Colorado’s AI Act was one of the first such laws on the books, while Texas’ TRAIGA law, which will take effect in 2026, defines prohibited uses of AI and creates a framework for civil penalties for misuse. Utah has its own AI consumer protection law, which took effect on May 1, 2024, and defines penalties for inadequate disclosure of generative AI use. To a varying extent, many of these laws are modeled in whole or in part on the EU AI Act (see my previous postson these issues).

Overreliance on AI tools must be a major consideration every time AI tools or services are deployed. It’s incredibly easy to take the comfortable, familiar route and let the AI tools crank out results you treat as the final result of your work. It’s the tortoise and hare story all over again. It’s also, to quote Julia Roberts’ character in “Pretty Woman,” a “big mistake. Big. Huge.”

The most recent example of overreliance on AI tools came to light during the first week of October 2025. At that time, Senator Chuck Grassley (R-IA), in his role as Chairman of the Senate Judiciary Committee, put two U. S. District Court Judges on notice about their use (or use by their staffs) of what appear to be AI tools to produce decisions that contained factual errors or allegedly AI-generated outcomes that they were not independently verified before being included in published opinions. In Senator Grassley’s letters to the two judges, he said, “No less than the attorneys who appear before them, judges must be held to the highest standards of integrity, candor and factual accuracy. Indeed, Article III (U.S. District Court) judges should be held to a higher standard, given the binding force of their rulings on the rights and obligations of litigants before them.”

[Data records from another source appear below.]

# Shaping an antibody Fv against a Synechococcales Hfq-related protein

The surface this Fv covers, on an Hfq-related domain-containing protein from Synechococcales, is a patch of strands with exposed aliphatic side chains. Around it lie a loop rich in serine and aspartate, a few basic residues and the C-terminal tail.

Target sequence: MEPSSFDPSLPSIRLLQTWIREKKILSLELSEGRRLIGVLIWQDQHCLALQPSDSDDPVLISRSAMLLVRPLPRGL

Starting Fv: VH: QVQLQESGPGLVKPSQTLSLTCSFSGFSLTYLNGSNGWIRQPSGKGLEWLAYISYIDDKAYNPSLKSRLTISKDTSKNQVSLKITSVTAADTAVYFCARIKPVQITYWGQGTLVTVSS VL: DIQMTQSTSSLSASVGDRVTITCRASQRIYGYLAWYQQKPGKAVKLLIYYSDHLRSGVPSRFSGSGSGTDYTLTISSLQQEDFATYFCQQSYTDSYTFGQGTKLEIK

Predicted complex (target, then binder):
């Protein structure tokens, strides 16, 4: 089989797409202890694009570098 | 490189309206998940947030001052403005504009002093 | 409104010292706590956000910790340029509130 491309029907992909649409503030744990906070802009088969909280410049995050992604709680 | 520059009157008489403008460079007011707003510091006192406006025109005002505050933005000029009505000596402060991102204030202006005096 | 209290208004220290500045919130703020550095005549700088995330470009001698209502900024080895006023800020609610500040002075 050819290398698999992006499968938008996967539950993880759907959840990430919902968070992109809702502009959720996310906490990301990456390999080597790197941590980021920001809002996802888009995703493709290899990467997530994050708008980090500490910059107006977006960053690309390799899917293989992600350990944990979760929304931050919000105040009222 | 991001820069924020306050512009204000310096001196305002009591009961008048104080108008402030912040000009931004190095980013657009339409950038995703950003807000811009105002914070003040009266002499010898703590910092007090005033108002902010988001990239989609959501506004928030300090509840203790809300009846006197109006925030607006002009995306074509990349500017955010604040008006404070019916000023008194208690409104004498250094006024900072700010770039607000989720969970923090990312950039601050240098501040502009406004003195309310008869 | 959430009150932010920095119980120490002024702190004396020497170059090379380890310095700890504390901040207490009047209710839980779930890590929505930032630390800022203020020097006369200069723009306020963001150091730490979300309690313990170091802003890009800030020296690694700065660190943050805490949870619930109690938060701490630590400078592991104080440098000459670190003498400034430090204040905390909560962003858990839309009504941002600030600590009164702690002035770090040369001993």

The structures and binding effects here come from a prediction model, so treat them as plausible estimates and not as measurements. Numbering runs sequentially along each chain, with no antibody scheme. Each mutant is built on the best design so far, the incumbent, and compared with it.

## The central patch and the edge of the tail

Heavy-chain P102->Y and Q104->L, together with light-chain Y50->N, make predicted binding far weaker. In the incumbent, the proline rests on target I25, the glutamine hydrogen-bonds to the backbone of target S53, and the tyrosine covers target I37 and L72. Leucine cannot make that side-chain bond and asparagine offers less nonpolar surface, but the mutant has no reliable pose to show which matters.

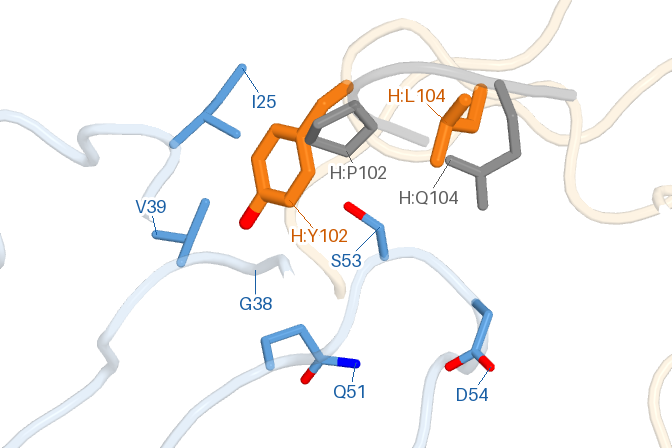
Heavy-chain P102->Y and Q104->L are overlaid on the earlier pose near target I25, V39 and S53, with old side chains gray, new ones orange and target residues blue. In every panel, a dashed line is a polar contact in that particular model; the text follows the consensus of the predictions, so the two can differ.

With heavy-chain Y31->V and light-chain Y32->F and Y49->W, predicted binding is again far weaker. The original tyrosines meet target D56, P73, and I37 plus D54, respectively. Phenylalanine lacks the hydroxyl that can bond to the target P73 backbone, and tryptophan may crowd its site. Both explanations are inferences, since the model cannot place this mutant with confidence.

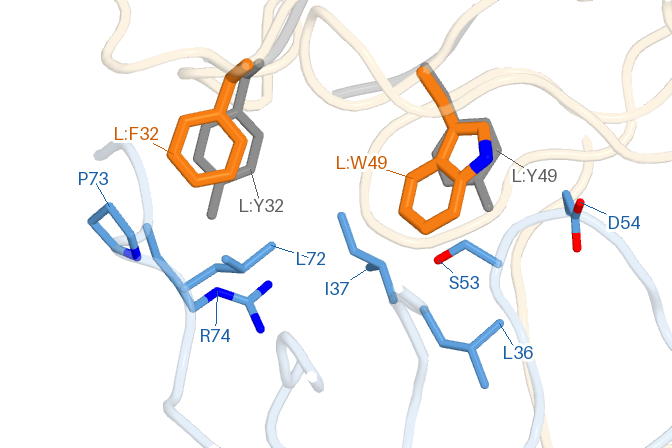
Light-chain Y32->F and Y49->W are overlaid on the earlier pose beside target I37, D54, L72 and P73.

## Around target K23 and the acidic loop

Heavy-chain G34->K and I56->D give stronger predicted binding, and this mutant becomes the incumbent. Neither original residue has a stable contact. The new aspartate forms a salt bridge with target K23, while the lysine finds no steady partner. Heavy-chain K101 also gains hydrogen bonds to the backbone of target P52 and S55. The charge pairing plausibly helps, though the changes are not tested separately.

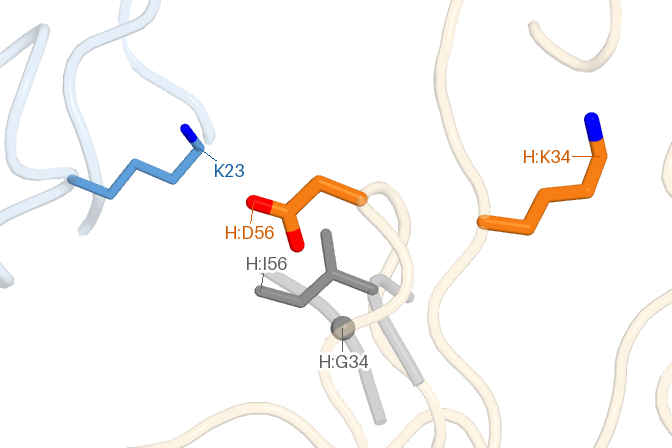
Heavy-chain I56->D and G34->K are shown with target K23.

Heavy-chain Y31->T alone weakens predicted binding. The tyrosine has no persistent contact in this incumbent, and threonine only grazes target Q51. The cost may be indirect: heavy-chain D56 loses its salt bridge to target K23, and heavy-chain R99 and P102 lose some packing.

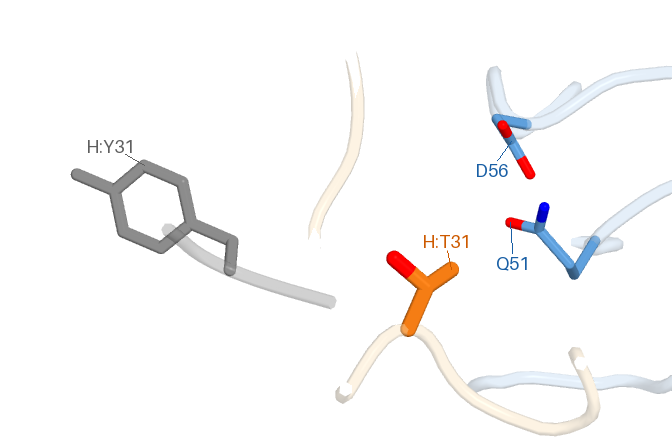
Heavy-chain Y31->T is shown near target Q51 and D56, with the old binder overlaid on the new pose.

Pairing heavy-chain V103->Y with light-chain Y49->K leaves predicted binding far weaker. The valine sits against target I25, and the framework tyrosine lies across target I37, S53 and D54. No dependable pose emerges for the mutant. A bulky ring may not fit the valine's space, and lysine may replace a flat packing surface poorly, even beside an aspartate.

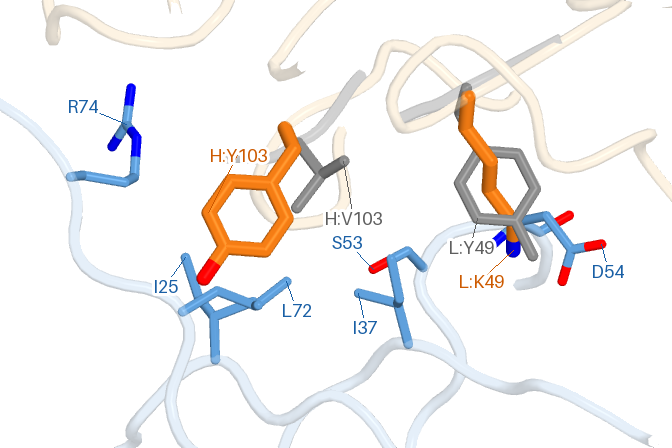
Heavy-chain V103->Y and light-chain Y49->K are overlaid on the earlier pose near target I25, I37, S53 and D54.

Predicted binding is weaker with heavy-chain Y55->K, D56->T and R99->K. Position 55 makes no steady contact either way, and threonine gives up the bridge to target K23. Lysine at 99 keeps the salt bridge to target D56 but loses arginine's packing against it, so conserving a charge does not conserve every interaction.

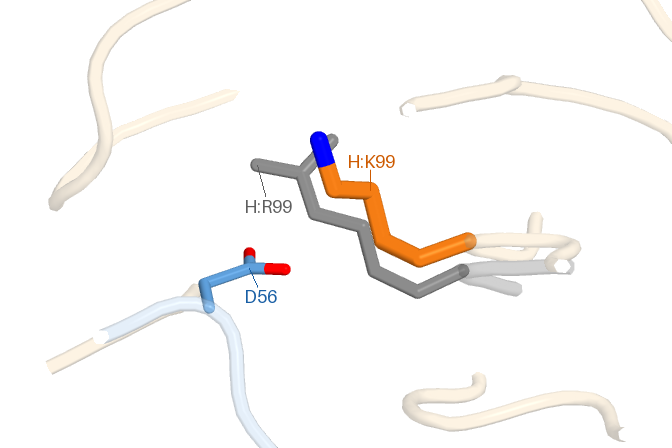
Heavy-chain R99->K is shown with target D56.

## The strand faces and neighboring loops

Inappropriate reliance on AI is not always easily detectible. But when dependence on AI outcomes as tools in decision-making, and when AI outputs results are either misused or misapplied—most notably without human oversight, such actions reflect incompetence at best and criminal conduct at worst. As parents often instruct children—even adult ones—simply because everyone’s doing it doesn’t make it right. This couldn’t be more true than it is in this context.